Last night, underneath a listing titled ‘LOOKING FOR WILLING FEMALE TO DOMINATE ME FOR $300’, I found:
‘NEED SOMEONE TO CRY AT MY SON’S FUNERAL – WILL PAY HANDSOMELY – MALE, 54.
‘My son, 26, died last week, and attendance for his funeral is predicted to be decent. But I need someone to fill out the space. When I say I pay well, I mean it. SERIOUS OFFERS ONLY!’
I replied:
‘Hi. I am a professional mourner with substantial experience. I am happy to chat with you about pricing, but keep in mind that the final price considers transport costs, intensity of mourning etc. Once we have made an agreement, please send me the date, time, place, and trust that I’ll be there. I don’t send photos of my face to clients, as I keep things low profile. I take PayPal’.
The girl practicing the trombone next door was playing along to ‘Baby You’re a Rich Man’. I could hear John Lennon’s gravelly tones under the terrible noise, singing about beautiful people.
I’ve died and gone to heaven. The guy on Craigslist wasn’t lying when he said he’s well off. He’s promised me three-grand as payment, and I’m fucking salivating.

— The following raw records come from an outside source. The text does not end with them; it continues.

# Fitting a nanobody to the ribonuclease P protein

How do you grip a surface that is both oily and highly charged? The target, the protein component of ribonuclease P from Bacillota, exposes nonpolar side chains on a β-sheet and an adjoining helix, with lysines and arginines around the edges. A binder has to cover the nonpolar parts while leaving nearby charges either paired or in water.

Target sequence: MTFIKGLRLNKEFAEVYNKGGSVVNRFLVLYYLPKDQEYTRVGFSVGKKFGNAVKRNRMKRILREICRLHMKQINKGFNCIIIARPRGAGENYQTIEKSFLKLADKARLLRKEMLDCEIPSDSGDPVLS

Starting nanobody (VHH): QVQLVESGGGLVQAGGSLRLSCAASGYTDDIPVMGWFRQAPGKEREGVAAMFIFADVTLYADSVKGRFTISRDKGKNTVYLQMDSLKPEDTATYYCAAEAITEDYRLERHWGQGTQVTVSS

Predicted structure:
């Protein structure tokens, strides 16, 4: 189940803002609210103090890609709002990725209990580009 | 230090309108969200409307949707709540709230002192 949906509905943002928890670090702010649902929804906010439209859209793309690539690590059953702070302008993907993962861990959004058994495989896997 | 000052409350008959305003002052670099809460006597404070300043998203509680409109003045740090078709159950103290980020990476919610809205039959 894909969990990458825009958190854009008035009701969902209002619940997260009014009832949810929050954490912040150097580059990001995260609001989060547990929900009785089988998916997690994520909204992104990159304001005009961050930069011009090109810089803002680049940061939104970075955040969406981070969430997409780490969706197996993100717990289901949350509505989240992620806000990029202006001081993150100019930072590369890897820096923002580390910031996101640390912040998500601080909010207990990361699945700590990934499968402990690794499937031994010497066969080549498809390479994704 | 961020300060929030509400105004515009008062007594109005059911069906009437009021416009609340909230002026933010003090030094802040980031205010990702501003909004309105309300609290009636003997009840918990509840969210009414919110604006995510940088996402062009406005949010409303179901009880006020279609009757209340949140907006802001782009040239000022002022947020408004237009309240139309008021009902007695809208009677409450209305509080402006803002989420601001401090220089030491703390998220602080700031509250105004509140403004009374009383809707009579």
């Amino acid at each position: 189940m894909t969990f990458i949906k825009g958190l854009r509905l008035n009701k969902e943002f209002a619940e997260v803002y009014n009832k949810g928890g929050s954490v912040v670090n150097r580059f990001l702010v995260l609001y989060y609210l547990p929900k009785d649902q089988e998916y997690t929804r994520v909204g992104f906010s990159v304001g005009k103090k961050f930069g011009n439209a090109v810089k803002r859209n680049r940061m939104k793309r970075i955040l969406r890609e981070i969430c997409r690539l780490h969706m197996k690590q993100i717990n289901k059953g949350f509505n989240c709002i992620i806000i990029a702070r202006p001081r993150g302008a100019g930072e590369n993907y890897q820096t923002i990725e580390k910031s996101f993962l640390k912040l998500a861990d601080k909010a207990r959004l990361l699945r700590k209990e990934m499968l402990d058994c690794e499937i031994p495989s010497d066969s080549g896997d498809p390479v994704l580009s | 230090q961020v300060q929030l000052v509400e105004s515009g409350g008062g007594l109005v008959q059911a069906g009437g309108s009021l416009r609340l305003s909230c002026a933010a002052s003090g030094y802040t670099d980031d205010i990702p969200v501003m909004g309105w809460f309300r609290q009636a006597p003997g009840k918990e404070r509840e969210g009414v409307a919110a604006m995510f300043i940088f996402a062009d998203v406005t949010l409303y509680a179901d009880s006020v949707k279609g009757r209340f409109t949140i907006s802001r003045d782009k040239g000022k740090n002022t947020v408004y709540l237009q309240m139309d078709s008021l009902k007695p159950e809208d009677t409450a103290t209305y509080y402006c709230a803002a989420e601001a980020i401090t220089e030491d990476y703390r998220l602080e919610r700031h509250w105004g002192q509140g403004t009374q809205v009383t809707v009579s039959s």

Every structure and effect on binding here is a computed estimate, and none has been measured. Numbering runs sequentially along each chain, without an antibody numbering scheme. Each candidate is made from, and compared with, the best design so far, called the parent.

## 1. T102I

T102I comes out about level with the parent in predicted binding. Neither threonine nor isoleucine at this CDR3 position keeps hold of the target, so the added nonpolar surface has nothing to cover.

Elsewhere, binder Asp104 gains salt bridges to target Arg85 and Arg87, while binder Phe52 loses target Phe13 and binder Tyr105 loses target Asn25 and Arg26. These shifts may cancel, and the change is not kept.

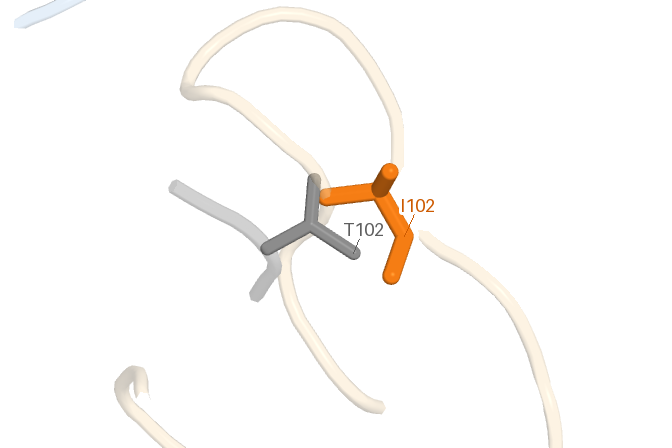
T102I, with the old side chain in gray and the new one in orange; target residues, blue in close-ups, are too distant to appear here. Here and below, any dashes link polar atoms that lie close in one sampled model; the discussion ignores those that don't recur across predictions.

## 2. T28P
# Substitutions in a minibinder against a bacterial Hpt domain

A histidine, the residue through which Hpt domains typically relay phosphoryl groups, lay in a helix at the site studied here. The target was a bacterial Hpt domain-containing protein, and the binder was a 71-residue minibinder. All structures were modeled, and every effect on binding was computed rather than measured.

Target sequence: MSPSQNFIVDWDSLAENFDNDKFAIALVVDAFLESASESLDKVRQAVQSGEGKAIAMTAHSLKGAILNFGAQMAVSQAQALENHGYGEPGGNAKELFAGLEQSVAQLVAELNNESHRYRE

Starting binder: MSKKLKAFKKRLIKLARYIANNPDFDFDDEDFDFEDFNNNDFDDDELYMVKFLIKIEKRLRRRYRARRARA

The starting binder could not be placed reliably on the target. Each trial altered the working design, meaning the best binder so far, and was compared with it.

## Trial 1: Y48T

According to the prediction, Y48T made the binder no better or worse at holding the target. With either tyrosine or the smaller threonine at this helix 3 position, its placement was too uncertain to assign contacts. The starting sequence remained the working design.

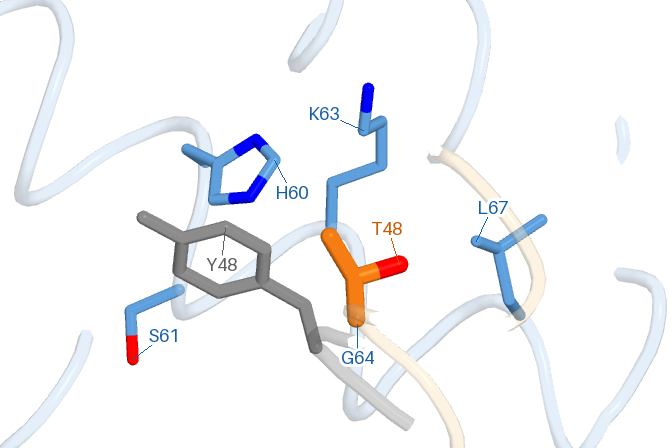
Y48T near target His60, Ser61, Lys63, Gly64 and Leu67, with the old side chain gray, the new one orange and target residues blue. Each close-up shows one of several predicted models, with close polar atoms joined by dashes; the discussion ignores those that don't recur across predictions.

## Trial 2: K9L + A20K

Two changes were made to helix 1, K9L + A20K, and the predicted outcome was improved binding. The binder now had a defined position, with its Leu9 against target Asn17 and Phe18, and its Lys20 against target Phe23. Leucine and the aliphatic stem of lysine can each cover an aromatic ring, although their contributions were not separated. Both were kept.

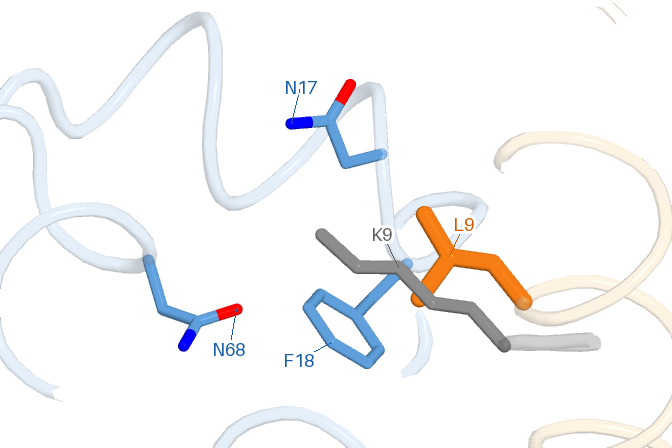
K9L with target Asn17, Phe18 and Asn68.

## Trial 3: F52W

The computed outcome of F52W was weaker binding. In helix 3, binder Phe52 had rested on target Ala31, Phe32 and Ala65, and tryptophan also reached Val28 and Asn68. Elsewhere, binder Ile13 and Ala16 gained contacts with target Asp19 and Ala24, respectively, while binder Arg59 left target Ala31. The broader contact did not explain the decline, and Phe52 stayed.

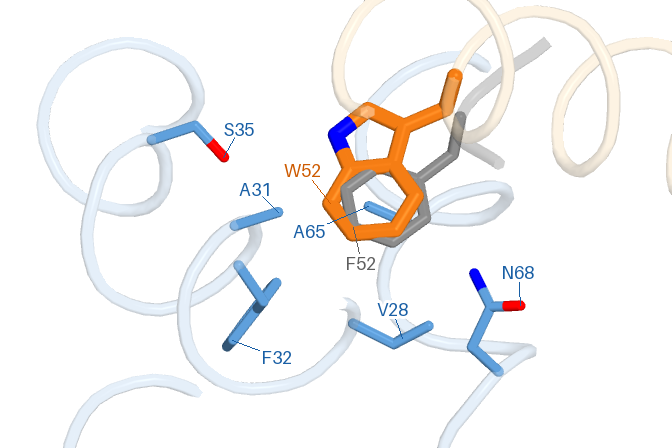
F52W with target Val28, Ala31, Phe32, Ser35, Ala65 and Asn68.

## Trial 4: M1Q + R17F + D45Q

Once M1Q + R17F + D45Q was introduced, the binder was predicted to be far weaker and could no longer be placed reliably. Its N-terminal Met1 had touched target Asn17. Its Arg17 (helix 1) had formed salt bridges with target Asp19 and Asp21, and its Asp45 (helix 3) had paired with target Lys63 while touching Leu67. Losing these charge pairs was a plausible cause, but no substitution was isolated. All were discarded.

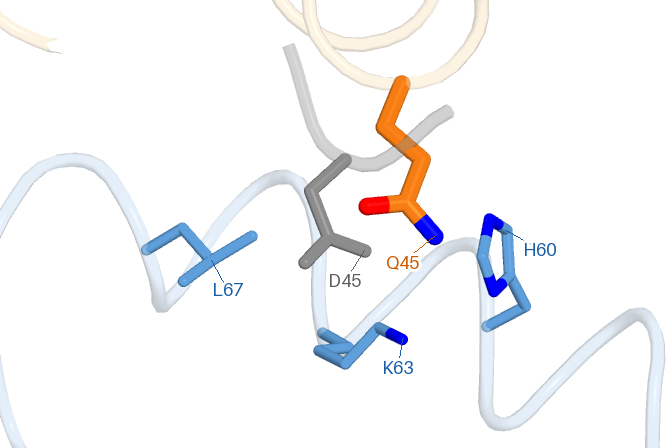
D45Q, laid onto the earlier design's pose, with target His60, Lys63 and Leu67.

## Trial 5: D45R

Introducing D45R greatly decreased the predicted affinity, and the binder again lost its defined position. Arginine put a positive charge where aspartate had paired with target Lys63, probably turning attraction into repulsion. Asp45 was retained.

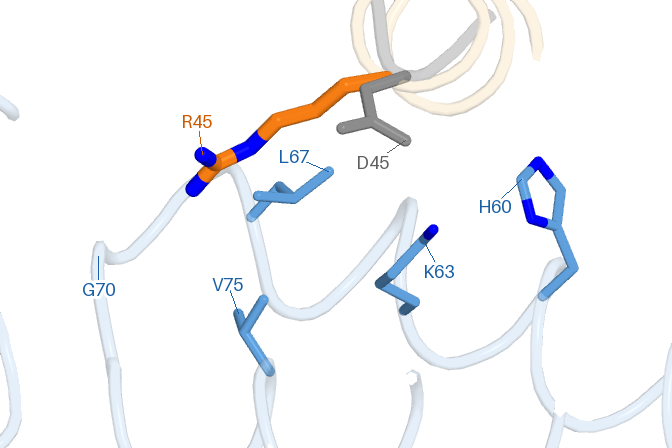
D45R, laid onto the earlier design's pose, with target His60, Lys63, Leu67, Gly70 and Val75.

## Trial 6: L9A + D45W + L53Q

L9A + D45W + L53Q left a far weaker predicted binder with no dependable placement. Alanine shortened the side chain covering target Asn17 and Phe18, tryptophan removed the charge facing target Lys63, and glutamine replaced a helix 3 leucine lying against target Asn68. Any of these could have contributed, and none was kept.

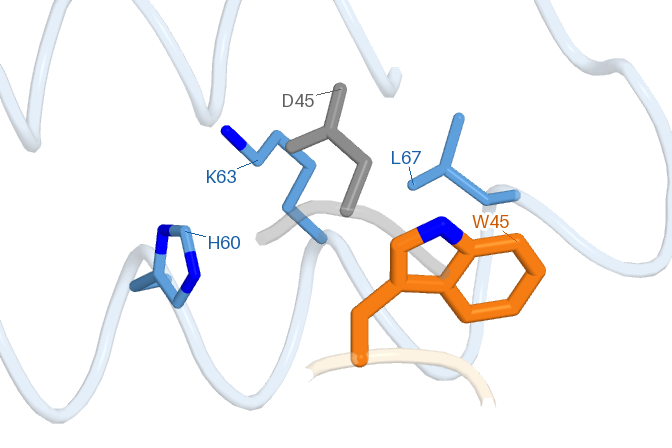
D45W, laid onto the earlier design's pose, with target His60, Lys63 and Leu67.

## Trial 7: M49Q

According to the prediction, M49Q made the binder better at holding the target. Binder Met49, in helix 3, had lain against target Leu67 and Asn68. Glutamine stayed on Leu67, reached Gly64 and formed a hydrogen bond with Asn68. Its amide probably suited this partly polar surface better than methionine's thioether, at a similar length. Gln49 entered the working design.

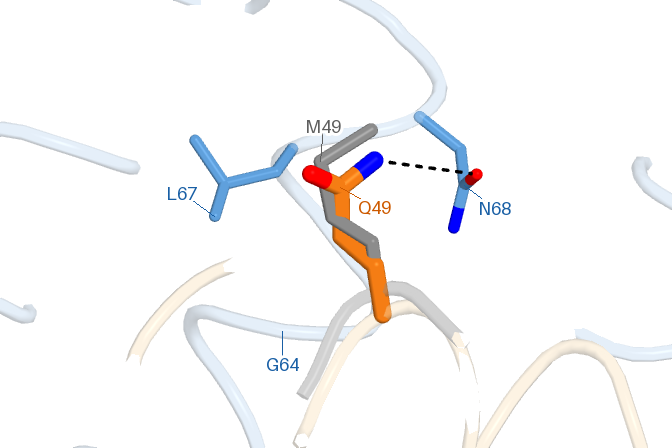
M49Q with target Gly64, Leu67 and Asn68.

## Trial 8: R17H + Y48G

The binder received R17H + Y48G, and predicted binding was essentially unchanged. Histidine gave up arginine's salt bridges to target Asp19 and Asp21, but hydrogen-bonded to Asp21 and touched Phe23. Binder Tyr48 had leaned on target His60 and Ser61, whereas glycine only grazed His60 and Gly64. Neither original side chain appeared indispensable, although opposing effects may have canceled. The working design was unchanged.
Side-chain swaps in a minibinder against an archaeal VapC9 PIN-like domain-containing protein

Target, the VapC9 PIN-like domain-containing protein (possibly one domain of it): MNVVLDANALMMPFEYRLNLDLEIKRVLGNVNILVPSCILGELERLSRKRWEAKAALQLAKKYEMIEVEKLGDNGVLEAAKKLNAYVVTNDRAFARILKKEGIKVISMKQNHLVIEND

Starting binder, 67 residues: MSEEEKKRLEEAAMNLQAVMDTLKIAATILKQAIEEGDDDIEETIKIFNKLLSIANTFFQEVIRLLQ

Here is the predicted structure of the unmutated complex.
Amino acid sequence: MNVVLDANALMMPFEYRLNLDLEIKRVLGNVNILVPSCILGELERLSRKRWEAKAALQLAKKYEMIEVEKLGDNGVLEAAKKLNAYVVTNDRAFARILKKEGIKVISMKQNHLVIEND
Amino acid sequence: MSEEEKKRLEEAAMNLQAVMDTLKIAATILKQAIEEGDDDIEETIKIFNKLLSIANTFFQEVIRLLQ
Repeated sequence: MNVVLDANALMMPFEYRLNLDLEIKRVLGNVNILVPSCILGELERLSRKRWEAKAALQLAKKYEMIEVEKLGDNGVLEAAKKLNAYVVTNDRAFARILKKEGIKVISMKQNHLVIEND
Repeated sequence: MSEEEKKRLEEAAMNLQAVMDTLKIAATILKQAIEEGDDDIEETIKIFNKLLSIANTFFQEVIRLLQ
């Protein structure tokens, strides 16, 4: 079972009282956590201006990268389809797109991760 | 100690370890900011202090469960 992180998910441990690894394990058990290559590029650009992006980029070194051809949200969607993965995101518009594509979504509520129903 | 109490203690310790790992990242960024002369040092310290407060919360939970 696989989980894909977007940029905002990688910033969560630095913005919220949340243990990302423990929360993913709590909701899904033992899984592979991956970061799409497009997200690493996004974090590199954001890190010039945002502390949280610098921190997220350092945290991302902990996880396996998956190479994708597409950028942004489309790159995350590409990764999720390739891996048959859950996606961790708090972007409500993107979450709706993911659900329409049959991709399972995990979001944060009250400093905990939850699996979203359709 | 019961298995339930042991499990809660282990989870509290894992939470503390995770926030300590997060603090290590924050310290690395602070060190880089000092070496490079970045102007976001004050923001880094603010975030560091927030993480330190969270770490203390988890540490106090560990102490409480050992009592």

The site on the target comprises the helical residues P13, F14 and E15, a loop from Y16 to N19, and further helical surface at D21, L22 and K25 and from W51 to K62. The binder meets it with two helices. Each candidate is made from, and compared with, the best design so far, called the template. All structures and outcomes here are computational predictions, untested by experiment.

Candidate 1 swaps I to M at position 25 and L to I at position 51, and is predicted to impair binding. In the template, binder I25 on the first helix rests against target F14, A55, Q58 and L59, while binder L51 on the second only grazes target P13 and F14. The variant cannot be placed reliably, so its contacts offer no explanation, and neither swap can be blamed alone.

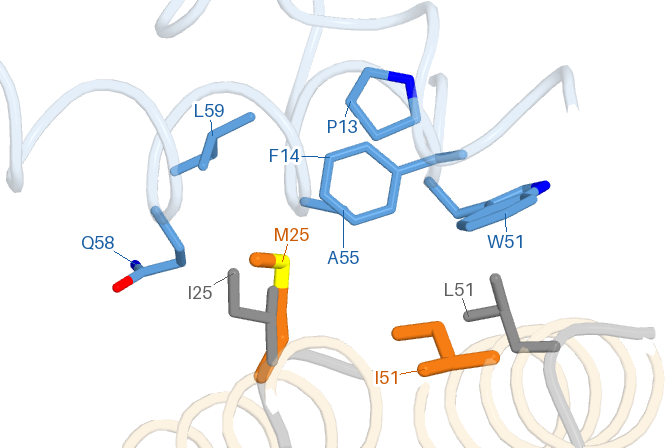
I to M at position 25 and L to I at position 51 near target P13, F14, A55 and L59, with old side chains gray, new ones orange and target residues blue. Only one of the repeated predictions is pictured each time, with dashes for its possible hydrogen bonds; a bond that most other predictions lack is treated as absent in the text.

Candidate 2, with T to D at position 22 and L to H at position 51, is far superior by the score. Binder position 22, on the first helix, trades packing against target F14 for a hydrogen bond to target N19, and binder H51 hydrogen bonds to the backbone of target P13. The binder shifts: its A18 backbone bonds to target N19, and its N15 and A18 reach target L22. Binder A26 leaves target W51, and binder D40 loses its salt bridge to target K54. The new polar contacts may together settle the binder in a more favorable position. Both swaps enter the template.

This morning, I stepped out of my shoebox apartment wrapped in a black dress that feels more like a body bag, into a stark white marble hall where the ceiling is a million feet high and everyone is dressed in dark furs, smelling like lilac and black musk. Shoes so polished I could see my freckles in them. Suits with the finest padding and pinstripes, cut to perfection. Real pearl necklaces. Gold brooches.
Josh, the deceased, had been laid on a bier in a dark mahogany coffin lined with plush white velvet. Open casket. I only saw his strawberry blond hair and clasped hands before sitting next before sitting next to an old man who wouldn’t stop dabbing his sweaty bald head with a handkerchief.
The service was dry, but my tears were flowing. Josh’s dad – my very generous hirer – delivered a heartfelt eulogy about how his son ‘liked to climb trees as a boy’ and was a ‘fine young man’, who was ‘appreciated by all who knew him’.
The organ player’s full-bodied rendition of ‘Abide with Me’ was barely enough to drown out my wailing. Like, I really amped it up – hunched over in my seat, sniffling and shaking, really milking that three-grand. I was a red-eyed wreck, but no one really paid me any mind. For my efforts, I got a tentative pat on the back from an older woman behind me. She really overdid her lipstick.
We said our goodbyes to Josh, dropping white roses on his chest. He was stuffed into a black suit, probably Armani. His hair was gelled flat, and his lips, pink and relaxed, were parted to reveal perfectly white teeth. The mortician did a bang-up job on this one.
But his eyes were gone. Gouged out. The sockets were hollow and clean, as if the eyes were scooped with a melon baller. I could tell that the mortician had tried to tidy the eyelids up – there were remnants of stitches – but they’d left them to become flaps of crinkled, dead skin. An empty, unfinished face.
I’ve seen dead people, plenty of them, but this was something else.
‘A horrible accident,’ said an older woman to her husband, both swathed in black wool coats. ‘Horrible.’